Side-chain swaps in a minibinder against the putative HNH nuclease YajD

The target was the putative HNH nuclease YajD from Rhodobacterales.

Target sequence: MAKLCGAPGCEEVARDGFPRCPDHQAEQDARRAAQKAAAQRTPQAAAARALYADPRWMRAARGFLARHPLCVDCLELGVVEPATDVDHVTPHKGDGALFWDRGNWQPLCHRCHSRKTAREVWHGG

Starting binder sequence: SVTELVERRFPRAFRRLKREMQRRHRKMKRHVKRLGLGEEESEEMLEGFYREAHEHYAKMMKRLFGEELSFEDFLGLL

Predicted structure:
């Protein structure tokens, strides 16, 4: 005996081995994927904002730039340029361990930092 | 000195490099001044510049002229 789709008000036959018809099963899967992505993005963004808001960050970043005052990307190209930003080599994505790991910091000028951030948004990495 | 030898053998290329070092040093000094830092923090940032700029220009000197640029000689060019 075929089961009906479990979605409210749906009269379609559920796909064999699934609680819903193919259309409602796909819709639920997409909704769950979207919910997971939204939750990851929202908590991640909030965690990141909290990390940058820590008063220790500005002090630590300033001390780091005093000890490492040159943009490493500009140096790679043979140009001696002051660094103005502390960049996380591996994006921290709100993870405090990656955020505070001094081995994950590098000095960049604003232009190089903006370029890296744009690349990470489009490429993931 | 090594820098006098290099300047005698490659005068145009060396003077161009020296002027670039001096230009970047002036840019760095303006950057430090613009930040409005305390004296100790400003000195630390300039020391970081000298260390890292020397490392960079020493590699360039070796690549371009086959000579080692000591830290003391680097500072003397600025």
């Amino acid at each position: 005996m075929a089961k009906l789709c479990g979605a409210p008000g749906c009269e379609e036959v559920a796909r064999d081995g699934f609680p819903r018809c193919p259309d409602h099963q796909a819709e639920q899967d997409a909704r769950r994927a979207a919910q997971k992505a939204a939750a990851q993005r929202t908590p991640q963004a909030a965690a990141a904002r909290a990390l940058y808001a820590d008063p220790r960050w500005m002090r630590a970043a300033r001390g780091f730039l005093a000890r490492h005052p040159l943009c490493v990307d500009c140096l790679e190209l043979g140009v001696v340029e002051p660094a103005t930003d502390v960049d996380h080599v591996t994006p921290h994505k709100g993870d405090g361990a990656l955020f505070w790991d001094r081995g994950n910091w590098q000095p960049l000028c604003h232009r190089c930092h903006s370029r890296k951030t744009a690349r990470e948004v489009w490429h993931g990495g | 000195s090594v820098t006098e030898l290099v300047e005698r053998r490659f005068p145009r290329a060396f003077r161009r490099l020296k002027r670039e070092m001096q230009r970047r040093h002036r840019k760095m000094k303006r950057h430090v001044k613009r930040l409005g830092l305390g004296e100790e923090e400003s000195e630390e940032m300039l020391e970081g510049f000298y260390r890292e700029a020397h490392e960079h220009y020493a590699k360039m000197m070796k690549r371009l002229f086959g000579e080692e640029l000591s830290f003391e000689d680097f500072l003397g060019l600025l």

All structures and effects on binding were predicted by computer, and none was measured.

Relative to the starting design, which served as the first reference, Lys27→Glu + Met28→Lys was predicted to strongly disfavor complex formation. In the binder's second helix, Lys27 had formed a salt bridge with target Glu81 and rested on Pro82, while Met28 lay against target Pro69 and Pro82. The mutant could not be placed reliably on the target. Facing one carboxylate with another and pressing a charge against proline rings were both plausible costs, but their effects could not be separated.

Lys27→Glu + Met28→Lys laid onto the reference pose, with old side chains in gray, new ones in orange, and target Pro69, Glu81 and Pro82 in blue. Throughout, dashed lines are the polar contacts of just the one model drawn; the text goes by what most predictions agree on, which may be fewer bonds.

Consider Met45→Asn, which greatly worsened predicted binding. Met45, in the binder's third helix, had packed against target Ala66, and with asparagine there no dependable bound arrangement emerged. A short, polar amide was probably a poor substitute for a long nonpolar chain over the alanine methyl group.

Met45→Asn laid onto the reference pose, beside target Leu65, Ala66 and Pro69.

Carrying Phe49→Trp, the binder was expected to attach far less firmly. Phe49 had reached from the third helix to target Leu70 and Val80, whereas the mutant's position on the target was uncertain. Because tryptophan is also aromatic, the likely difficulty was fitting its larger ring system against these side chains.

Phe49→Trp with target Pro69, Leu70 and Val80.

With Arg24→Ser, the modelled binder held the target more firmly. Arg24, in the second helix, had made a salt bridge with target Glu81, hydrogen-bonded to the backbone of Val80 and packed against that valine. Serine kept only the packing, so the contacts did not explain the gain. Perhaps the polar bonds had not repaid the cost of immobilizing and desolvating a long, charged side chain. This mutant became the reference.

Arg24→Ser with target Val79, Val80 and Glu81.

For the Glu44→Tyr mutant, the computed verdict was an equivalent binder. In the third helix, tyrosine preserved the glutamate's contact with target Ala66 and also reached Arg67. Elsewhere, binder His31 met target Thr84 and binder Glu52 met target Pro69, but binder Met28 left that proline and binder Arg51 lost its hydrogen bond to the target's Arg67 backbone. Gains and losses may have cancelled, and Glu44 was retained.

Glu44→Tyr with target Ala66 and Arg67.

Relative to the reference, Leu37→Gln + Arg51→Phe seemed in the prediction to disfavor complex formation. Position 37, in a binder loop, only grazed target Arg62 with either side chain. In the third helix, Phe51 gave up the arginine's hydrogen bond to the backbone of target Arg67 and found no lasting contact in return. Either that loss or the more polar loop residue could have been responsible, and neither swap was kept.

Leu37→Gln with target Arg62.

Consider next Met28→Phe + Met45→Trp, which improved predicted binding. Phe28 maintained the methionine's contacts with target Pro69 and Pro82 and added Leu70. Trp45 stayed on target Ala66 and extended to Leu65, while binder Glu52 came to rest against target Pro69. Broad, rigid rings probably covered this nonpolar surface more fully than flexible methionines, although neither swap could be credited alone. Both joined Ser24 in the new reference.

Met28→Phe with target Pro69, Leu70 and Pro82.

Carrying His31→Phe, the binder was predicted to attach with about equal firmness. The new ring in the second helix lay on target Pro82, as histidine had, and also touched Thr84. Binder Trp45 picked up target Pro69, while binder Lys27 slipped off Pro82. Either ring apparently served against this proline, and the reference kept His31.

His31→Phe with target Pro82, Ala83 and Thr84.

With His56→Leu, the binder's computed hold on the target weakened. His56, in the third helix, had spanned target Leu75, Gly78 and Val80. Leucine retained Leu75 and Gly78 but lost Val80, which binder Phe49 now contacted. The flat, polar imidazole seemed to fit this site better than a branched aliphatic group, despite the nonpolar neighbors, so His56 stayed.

______

### Task description
From the top of the material above, please transcribe each line exactly. Include the line with "structure tokens, strides" and end there.

### Exercise result
Side-chain swaps in a minibinder against the putative HNH nuclease YajD

The target was the putative HNH nuclease YajD from Rhodobacterales.

Target sequence: MAKLCGAPGCEEVARDGFPRCPDHQAEQDARRAAQKAAAQRTPQAAAARALYADPRWMRAARGFLARHPLCVDCLELGVVEPATDVDHVTPHKGDGALFWDRGNWQPLCHRCHSRKTAREVWHGG

Starting binder sequence: SVTELVERRFPRAFRRLKREMQRRHRKMKRHVKRLGLGEEESEEMLEGFYREAHEHYAKMMKRLFGEELSFEDFLGLL

Predicted structure:
């Protein structure tokens, strides 16, 4: 005996081995994927904002730039340029361990930092 | 000195490099001044510049002229 789709008000036959018809099963899967992505993005963004808001960050970043005052990307190209930003080599994505790991910091000028951030948004990495 | 030898053998290329070092040093000094830092923090940032700029220009000197640029000689060019 075929089961009906479990979605409210749906009269379609559920796909064999699934609680819903193919259309409602796909819709639920997409909704769950979207919910997971939204939750990851929202908590991640909030965690990141909290990390940058820590008063220790500005002090630590300033001390780091005093000890490492040159943009490493500009140096790679043979140009001696002051660094103005502390960049996380591996994006921290709100993870405090990656955020505070001094081995994950590098000095960049604003232009190089903006370029890296744009690349990470489009490429993931 | 090594820098006098290099300047005698490659005068145009060396003077161009020296002027670039001096230009970047002036840019760095303006950057430090613009930040409005305390004296100790400003000195630390300039020391970081000298260390890292020397490392960079020493590699360039070796690549371009086959000579080692000591830290003391680097500072003397600025």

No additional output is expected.